The last train to Liverpool Street had already slipped quietly into the night before I even arrived, and on examination my Android train app wasn’t playing ball.

"Is there another train to Cambridge from Kings Cross tonight?” I ask the gentleman at the information point. He checks his computer and nods.
“You have… fifteen minutes exactly." A pause. "It’s possible."

I love him for that, just a little.

So I run. I count stations as they go by on the tube. The poster at Liverpool Street said the tube is nine minutes to Kings Cross, but surely that has some lee-way? It’s midnight, the trains must surely be faster…

Nine minutes later I arrive at Kings Cross, run through the warren of tube tunnels, jog across the station to watch my train pull slowly away and fade from sight. There is something about this that is oddly crushing, so I go and buy a coffee with lots of undeserved sugar in it.

The earliest train back home leaves Liverpool Street at 05:20. So I swing back onto the Circle line in the direction I had just come. It’s at times like these that I wish the Circle line was still an actual circle. And that it didn’t close. There would have been something oddly fitting about circling London endlessly until morning.

On arriving back at Liverpool Street Station I did the only sensible thing: I bought take-away sushi and sat on the steps outside, drunken-people-watching, and consuming prawn and salmon nigri.

*


Train stations are literally plastered in information. Departure details, arrival info, timetables, updates, schedules of engineering work, tube maps, train maps, bus maps, street maps. Numbers to call for train times, numbers to call for tourist help, numbers to call for tickets and others for lost property. And signs, in all directions, for everything.

At 00:45, however, I am required to ask when it is that this particular station closes. At 0103, I am told. For reasons that passeth understanding.

Still, only five hours to kill until home time.

*


With my phone dying, relief comes in the form of a late-opening Tescos (pad of paper – check, pack of biros – check) and a map to the nearest 24-hour McDonalds pasted to the side of a different, derelict McDonalds, near the station I set off.

The map, it turns out, wasn’t orientated North.

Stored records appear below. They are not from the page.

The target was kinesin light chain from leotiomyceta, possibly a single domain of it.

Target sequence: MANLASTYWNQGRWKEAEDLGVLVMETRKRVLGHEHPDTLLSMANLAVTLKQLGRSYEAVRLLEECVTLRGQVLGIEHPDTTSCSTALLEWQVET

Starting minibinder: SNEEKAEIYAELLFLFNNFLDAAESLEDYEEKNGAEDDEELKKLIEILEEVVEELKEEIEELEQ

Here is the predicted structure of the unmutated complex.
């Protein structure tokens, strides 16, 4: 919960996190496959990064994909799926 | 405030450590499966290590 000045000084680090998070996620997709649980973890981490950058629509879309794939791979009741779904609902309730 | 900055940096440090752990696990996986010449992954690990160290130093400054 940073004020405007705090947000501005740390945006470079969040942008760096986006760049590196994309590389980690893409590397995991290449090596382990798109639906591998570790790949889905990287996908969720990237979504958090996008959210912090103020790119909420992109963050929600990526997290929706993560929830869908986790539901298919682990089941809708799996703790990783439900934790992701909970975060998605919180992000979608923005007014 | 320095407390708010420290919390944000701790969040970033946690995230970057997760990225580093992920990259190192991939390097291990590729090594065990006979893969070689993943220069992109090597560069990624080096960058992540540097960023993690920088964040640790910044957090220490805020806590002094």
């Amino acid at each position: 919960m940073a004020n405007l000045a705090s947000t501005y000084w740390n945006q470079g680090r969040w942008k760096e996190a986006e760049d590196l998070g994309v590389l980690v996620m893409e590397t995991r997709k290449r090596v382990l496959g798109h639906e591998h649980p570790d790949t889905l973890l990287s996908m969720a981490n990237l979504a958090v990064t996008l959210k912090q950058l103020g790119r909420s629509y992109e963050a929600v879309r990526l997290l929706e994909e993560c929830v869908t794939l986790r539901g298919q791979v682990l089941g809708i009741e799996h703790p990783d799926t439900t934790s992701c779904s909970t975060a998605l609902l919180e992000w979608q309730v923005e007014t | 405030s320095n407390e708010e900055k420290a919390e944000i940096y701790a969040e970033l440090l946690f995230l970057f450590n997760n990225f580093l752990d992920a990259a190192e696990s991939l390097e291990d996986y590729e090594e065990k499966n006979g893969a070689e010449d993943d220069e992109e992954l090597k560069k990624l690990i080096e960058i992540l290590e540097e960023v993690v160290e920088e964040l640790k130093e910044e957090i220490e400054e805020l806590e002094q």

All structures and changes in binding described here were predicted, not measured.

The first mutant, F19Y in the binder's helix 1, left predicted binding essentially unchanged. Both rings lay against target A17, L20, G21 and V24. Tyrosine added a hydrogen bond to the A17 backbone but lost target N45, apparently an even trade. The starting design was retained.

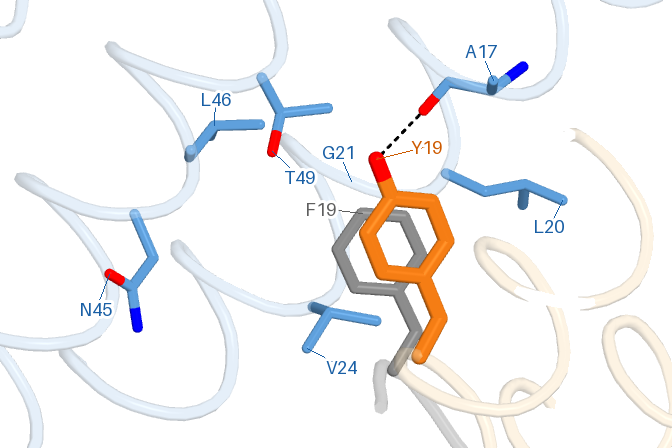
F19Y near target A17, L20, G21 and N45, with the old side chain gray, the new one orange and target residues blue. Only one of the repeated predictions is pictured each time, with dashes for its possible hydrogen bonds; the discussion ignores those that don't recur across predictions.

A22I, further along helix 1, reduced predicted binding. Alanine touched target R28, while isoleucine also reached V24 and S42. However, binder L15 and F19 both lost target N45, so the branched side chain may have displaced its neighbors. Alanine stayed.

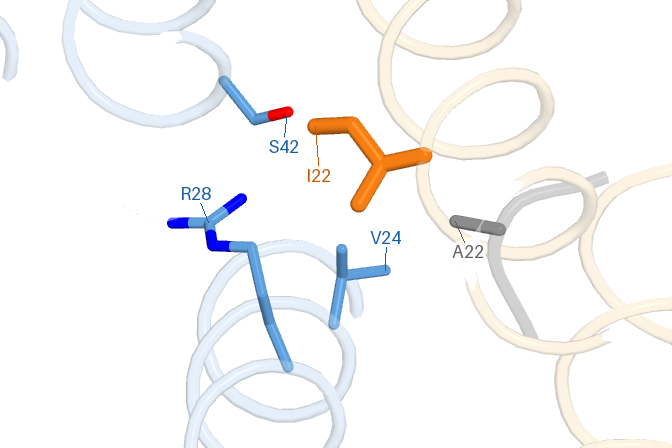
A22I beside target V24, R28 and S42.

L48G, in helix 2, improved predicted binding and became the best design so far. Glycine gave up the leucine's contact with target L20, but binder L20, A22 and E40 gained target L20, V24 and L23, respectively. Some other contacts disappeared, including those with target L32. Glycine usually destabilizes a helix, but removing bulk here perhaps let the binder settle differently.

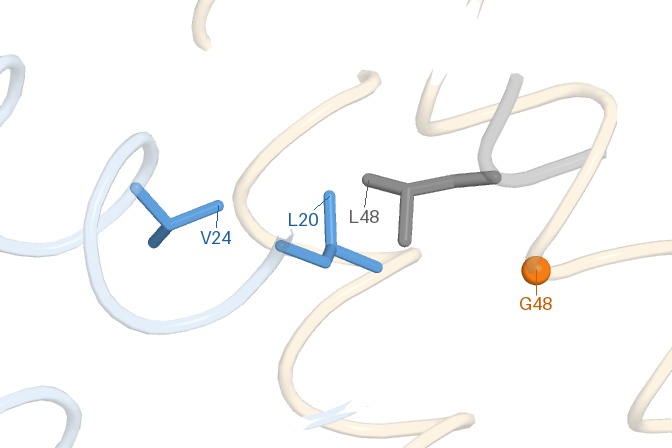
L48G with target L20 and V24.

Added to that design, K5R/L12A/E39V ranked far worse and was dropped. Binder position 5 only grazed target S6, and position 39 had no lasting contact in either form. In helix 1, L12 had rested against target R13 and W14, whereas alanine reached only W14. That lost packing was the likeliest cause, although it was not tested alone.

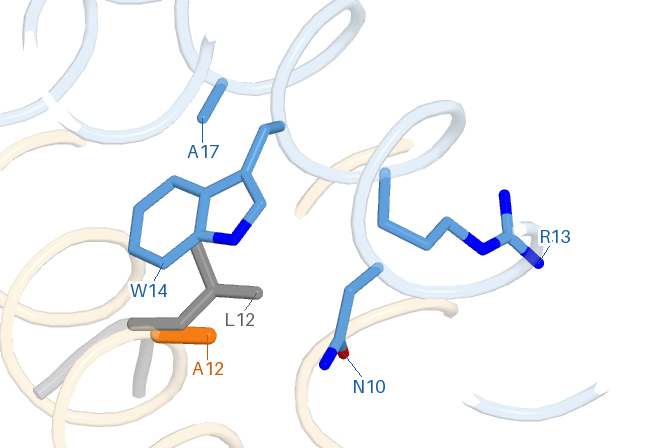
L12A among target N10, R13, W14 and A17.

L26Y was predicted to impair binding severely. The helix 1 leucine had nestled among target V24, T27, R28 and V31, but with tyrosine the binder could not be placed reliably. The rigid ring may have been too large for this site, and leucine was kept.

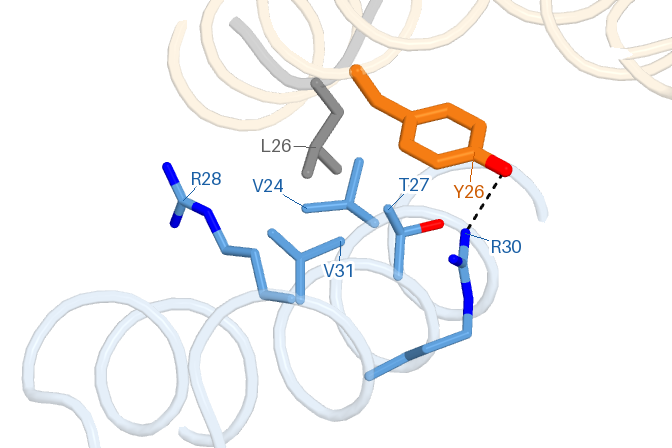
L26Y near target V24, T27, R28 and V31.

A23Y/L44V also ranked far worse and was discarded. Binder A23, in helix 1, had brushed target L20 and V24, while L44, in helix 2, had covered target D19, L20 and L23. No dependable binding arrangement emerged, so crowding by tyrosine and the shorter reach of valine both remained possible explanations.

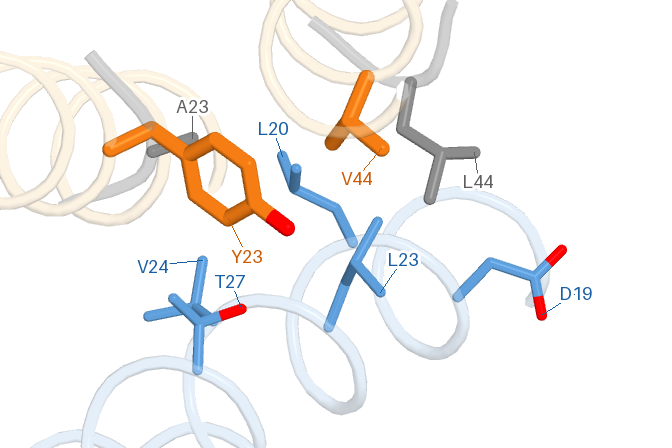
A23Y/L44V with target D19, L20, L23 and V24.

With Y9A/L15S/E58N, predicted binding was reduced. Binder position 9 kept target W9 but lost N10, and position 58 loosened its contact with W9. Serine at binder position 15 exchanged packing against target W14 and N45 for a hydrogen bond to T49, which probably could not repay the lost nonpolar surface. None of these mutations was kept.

I didn’t realise human beings did that.

Being tired and grumpy I simply looked at the thing and went “Go north, over the road, left then right” and didn’t really think much more about what it was that I was doing. This added a night time circuit of the City to my evening’s tour, as I realised that I had wandered in entirely the wrong direction (30 St. Mary Axe being the clue).

As I walked (humming Gilbert and Sullivan) I was struck by how many of the buildings had people working inside them, refitting shop floors at 01:30 in the morning. I found myself wondering whether there were builders (and indeed whole firms) who dedicate themselves to this sort of night-time, guerrilla decorating. Sneaking in and out after hours, making sure everything is done before the following morning comes.

The episode of Fawlty Towers with the dodgy builders leapt to mind, and I imagined oblivious mid-ranking employees arriving at work to find their offices now part of a squash court, or that the stationery cupboard has mysteriously vanished. Better still, builders who perhaps got the wrong address, so that a seasoned tailor, proud of his century-old bespoke business, arrives at work to find that it is now a Starbucks.

So anyway, I’m still in McDonalds, renting a table by the hour for a cup of coffee a go, being chased from seat to seat by a pair of night-builders, who are amicably leavering up split beige tiles from the cracked floor, and replacing them with new, slightly lighter beige tiles, which do not match.

Currently on page seven of the notepad, I will let you know how the word count goes. If you are reading this I got home somehow…

Music: Arcade Fire, Sprawl II (Mountains Beyond Mountains)



(Being the only piece of decent music played in McDonalds for four hours, I was very grateful for its timely appearance.)

And for reference: The Dresden Dolls, Half Jack and Neil Gaiman singing about murder.